The first thing is to go through all the comments and do any that, by lucky happenstance, happen to be both written in such a way that when you read it, your brain immediately knows what to do (like ‘add a caption to this graph’) and will take less than, say, five minutes. Just do these now, ignoring all the other comments. If you reaaally don’t wanna do them right now, fine, just move to the next step (we’ll come back to these in step 3), but the reason we do this is because the sheer number of comments can often be overwhelming in and of itself, and so getting all these small ones out of the way not only provides small wins for your motivation, but gives you less comments to sort in the next step.

Step 2. Extract the scary ones

The next thing to do is to extract all the comments which are either structural (i.e. refer to large structural changes needed in the write up), or relate to more than one section. We have to do this because these comments will tend to interact, contradict or be redundant with each other, so they need to be processed and integrated as a whole. I suggest you take these to whatever tool you like to use for brainstorming, and effectively use these as ‘notes’ and completely rewrite your own set of structural ‘actions’ based upon these. Now, be brave and delete the original comments from the write up. If you leave them your brain will still think there’s something to do there, and keep worrying (‘We’re on top of it brain, chill’). If you find comments during this step that relate to a different portion of the write up, but only to that portion (e.g. the commenter thought of a point later on but couldn’t be bothered to go to the right place to make it), delete it from where it is, and move it to the right place (i.e. remake it as a new comment), but don’t include it in these extracted structural comments.

Nearly there … peace is coming.

Step 3. Deal with what’s left

What you should now have remaining are small and medium sized tasks which were not phrased very helpfully by the commenter, such that an obvious action did not occur to you (i.e. weren’t dealt with in step 1 — ps. if you didn’t want to do step 1, just deal with this here). What you now need to do is ‘reply’ to each of these comments within the document (you’re not actually replying to the commenter, don’t worry, this is just for your purposes) with the ‘next action’ required to actually make the change that the commenter wants to happen (or at least, progress towards that goal — it may require multiple action steps with the first being e.g. ‘Read paper Y’). If you really want to know a lot more depth about next actions I have to recommend that you read the Getting Things Done® book (I recommend this wholeheartedly either way), but the test for whether you’ve devised a good next action, is that when you read it, your brain will immediately feel ready to jump into action (it knows what to DO), and you will feel no ‘resistance’ (actually you still might feel some if it’s an undesirable task e.g. speaking to an unpleasant boss, but you won’t get that same mental block as you do when you have a poorly defined action). Remember that ‘email to ask further clarification from X on this’ is a perfectly reasonable action if you really don’t know what they want (Often they will have forgotten, and then you don’t have to do it, mwahaha!). Store these up and email them all at once.

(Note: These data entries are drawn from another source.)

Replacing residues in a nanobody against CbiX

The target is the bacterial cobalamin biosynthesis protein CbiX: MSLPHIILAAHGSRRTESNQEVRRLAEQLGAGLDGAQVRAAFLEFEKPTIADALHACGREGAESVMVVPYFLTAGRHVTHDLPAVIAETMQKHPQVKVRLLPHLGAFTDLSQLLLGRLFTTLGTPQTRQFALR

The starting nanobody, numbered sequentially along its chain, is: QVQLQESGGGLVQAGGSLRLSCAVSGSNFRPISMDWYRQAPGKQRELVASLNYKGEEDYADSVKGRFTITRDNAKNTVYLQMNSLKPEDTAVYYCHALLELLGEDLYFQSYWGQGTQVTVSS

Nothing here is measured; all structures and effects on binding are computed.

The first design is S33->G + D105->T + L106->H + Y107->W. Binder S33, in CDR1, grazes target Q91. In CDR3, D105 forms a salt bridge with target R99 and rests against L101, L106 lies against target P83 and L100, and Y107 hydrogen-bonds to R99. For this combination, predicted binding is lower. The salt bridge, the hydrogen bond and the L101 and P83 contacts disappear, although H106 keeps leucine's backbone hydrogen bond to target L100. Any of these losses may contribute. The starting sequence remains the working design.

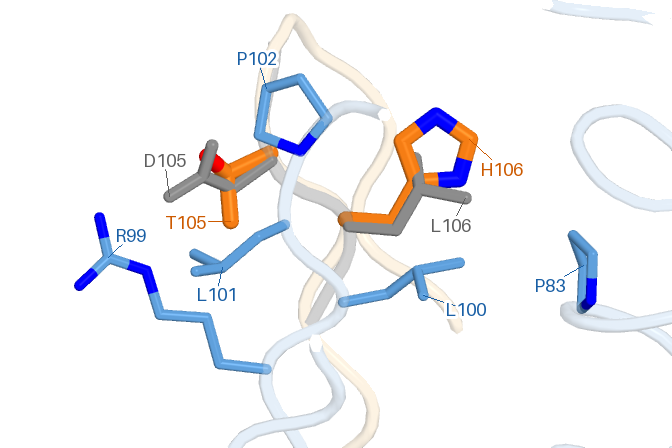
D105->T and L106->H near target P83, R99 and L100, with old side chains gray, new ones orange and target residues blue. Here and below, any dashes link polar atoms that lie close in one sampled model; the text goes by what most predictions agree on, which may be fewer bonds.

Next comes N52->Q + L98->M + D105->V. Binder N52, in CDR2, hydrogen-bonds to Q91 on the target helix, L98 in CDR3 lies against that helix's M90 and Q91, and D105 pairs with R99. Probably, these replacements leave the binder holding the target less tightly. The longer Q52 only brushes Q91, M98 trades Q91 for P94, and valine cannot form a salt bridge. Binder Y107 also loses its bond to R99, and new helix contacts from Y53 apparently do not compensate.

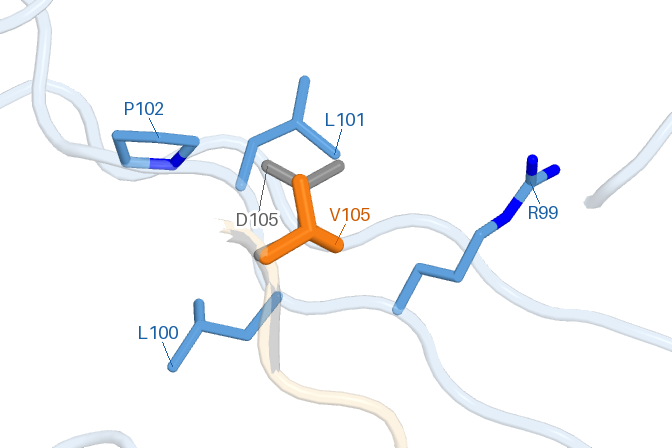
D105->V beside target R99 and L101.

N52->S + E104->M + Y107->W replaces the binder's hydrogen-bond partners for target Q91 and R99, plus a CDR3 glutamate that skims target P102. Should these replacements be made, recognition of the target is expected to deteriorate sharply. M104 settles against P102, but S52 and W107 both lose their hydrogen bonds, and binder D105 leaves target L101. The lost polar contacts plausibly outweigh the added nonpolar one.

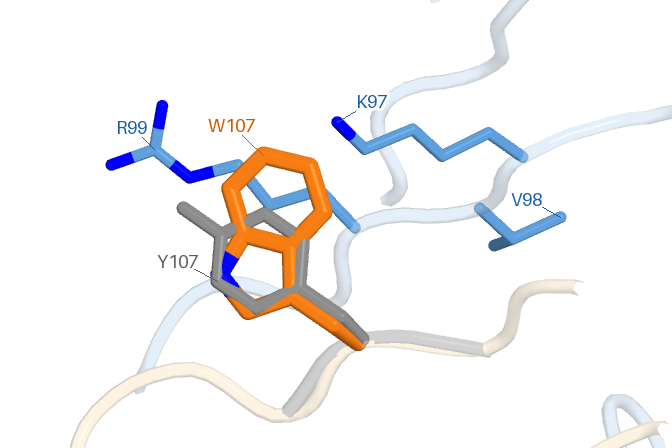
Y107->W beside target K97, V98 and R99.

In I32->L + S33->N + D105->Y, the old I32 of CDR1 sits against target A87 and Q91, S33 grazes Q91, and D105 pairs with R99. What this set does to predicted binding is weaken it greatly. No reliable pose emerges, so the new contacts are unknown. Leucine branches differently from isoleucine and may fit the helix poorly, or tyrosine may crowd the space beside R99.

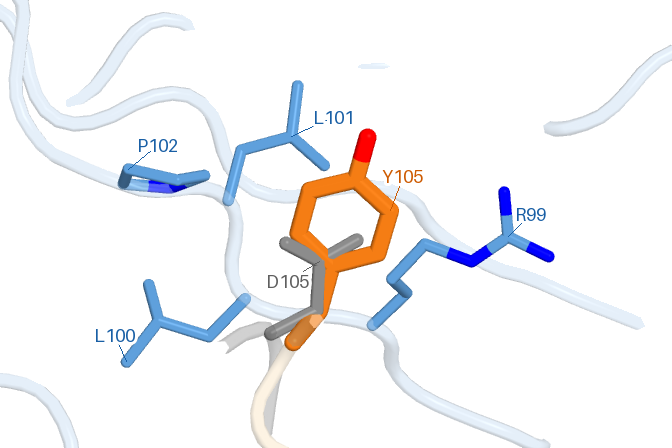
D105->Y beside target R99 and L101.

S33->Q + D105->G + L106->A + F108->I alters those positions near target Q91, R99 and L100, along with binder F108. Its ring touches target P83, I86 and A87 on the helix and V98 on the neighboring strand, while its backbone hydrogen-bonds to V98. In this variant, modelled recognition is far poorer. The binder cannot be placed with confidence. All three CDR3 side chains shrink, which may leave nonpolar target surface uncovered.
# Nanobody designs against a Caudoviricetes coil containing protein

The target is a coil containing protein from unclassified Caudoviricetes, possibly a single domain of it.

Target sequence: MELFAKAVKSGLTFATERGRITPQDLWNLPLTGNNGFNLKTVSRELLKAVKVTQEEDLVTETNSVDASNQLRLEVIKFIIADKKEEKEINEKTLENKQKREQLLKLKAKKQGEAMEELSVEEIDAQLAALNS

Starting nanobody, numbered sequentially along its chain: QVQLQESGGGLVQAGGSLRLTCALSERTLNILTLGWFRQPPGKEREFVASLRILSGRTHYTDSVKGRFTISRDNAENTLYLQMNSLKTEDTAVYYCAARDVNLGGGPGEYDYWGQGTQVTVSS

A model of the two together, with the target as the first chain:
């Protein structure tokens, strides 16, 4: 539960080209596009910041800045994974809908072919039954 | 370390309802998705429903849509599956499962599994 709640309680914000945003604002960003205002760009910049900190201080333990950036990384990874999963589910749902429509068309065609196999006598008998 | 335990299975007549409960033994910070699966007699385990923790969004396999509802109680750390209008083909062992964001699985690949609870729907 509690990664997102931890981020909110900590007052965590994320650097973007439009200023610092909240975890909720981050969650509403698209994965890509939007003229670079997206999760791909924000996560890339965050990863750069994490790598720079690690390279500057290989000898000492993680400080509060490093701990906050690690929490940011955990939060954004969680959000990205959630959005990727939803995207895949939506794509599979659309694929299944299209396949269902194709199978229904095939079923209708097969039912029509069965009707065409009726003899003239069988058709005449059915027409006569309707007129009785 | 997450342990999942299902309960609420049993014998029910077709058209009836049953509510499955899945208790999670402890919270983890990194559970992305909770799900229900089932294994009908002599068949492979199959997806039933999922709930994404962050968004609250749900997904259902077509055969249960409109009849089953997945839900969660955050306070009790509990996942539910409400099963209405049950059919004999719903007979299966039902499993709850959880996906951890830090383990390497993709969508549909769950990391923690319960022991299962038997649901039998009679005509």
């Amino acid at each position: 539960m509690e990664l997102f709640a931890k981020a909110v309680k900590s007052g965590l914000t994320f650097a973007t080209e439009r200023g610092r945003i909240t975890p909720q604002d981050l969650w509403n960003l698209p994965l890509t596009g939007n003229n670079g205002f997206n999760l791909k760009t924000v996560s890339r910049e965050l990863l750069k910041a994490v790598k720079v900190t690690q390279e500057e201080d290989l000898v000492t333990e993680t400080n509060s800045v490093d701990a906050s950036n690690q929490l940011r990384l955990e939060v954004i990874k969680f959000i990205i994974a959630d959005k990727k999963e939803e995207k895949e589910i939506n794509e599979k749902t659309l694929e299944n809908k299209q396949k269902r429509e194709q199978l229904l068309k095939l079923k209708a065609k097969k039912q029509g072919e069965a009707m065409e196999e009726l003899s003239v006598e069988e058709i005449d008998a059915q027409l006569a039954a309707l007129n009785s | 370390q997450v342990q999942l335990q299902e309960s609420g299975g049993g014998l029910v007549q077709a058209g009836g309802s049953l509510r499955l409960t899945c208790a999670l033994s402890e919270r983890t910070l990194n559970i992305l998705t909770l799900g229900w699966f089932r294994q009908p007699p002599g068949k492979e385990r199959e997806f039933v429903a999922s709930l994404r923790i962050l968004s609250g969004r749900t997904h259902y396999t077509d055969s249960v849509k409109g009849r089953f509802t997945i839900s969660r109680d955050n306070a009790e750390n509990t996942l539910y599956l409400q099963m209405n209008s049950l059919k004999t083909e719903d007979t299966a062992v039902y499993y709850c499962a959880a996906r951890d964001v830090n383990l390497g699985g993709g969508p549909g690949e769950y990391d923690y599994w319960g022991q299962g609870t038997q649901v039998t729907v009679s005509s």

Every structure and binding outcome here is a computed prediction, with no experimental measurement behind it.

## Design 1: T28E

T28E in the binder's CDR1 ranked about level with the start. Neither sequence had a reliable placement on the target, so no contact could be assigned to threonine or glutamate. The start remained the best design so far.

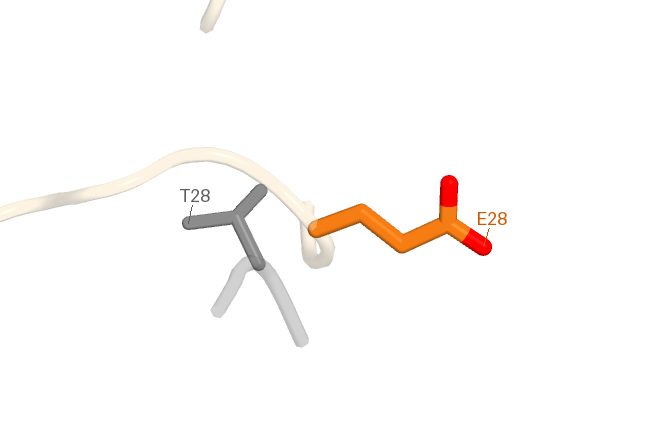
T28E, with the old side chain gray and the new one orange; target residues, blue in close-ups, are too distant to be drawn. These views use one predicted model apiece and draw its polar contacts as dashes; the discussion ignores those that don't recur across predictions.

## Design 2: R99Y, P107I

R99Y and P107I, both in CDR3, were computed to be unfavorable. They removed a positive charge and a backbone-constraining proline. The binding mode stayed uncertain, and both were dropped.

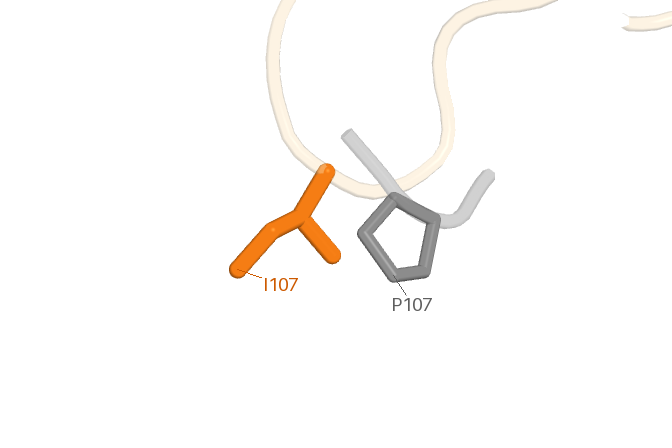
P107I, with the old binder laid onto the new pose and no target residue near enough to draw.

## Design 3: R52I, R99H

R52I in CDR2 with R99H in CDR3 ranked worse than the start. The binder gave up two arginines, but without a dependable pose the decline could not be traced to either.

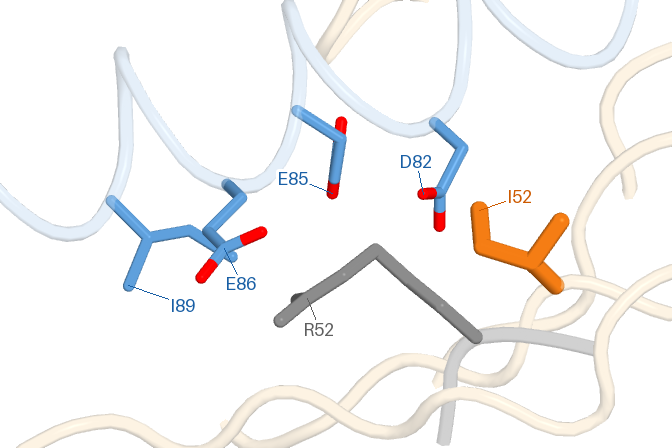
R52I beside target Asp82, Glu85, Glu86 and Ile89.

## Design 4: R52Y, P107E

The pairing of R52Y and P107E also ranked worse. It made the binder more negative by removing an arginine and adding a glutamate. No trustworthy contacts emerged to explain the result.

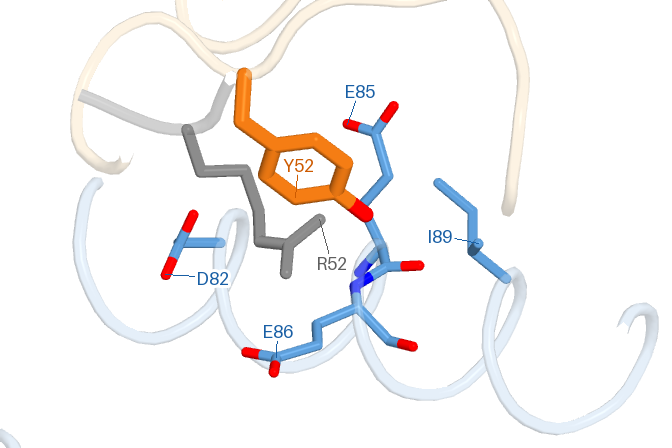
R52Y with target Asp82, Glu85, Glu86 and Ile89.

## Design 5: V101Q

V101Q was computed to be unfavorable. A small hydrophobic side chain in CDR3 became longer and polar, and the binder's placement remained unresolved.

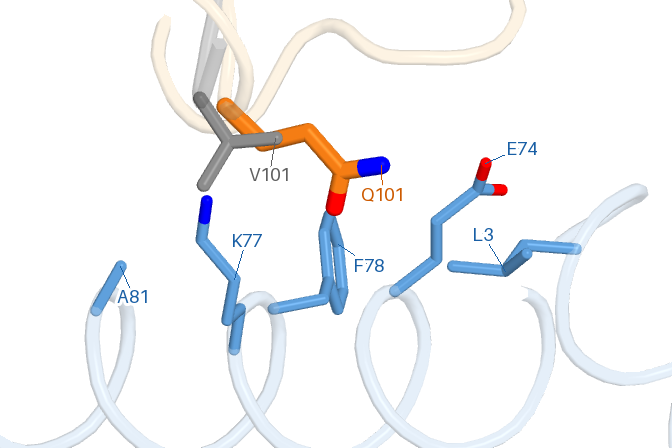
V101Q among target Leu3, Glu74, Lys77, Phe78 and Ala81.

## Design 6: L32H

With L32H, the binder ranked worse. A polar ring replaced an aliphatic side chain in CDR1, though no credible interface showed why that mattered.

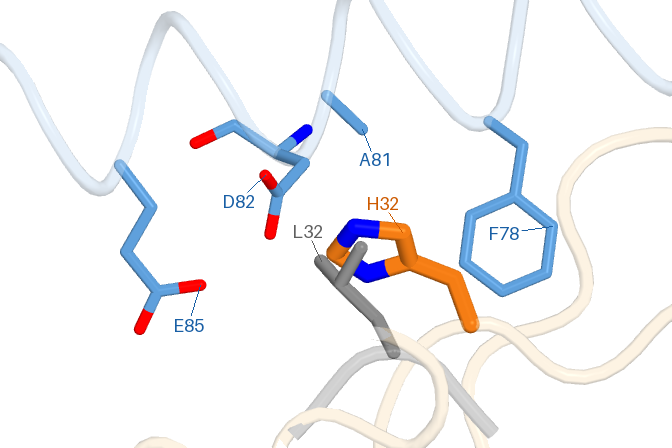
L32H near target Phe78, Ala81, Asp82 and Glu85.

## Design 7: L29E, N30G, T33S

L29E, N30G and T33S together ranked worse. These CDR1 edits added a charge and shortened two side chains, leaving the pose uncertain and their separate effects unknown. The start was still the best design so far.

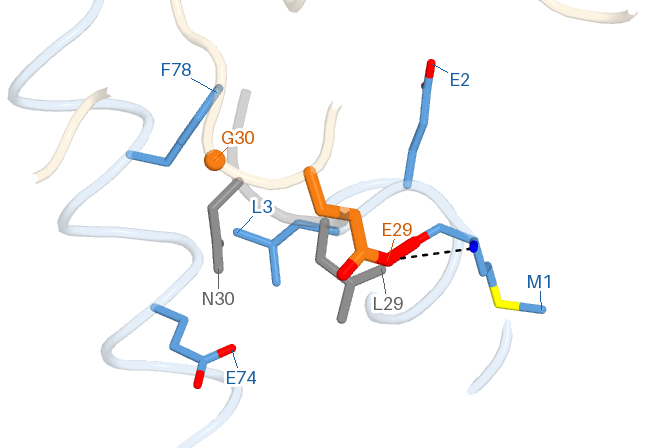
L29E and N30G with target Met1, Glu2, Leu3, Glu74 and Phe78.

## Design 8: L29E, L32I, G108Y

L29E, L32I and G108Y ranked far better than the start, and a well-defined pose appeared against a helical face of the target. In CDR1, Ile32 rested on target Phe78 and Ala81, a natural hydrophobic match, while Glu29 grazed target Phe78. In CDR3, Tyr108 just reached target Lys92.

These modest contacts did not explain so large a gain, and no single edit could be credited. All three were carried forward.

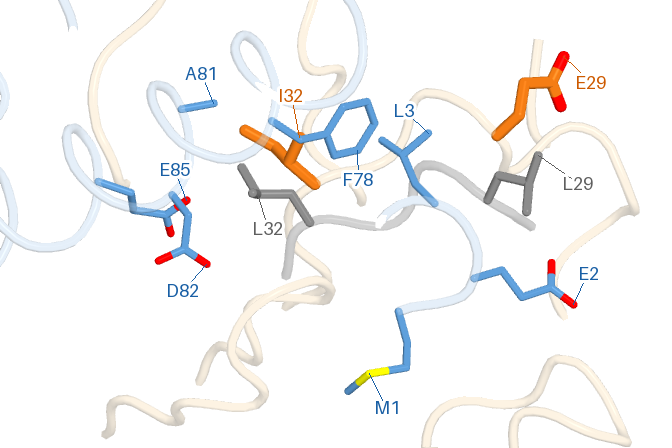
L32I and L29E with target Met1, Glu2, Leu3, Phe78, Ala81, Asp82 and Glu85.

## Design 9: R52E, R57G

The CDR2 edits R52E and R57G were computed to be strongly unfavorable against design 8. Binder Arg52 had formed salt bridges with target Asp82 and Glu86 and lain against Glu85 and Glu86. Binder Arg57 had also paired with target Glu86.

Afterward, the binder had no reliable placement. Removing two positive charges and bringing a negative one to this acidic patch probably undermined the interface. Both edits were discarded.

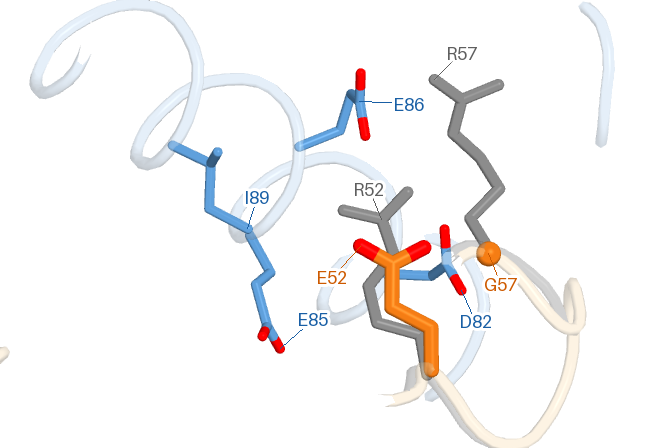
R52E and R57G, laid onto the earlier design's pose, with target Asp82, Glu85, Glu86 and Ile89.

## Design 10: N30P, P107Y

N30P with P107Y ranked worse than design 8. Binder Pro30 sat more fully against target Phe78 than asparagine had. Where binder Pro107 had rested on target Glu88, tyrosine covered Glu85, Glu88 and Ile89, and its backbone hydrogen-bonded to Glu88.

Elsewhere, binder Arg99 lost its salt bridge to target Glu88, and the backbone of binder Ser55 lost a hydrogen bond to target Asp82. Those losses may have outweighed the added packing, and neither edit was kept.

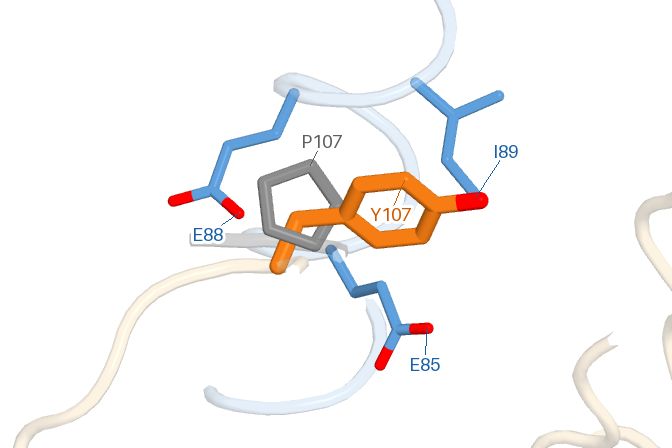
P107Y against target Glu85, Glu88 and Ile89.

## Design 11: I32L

Finally, depending on how many of these actions you have, you may want to extract them to an external to do list, where you can sort them by length of time, difficulty, will power required etc. The test for whether you should extract them is simply whether you are feeling resistance / overwhelmed by them. If you think about dealing with all of them and your brain is just like ‘Nope, facebook’, extract them to a program designed to deal with such things (I recommend Dynalist, as I do for almost all things). You might be surprised at the power of re-representing them with some structure. For these third types of comments, I recommend leaving the original comments in place as you might forget what section certain actions relate to otherwise.

OK, that’s all. Enjoy your peaceful mind.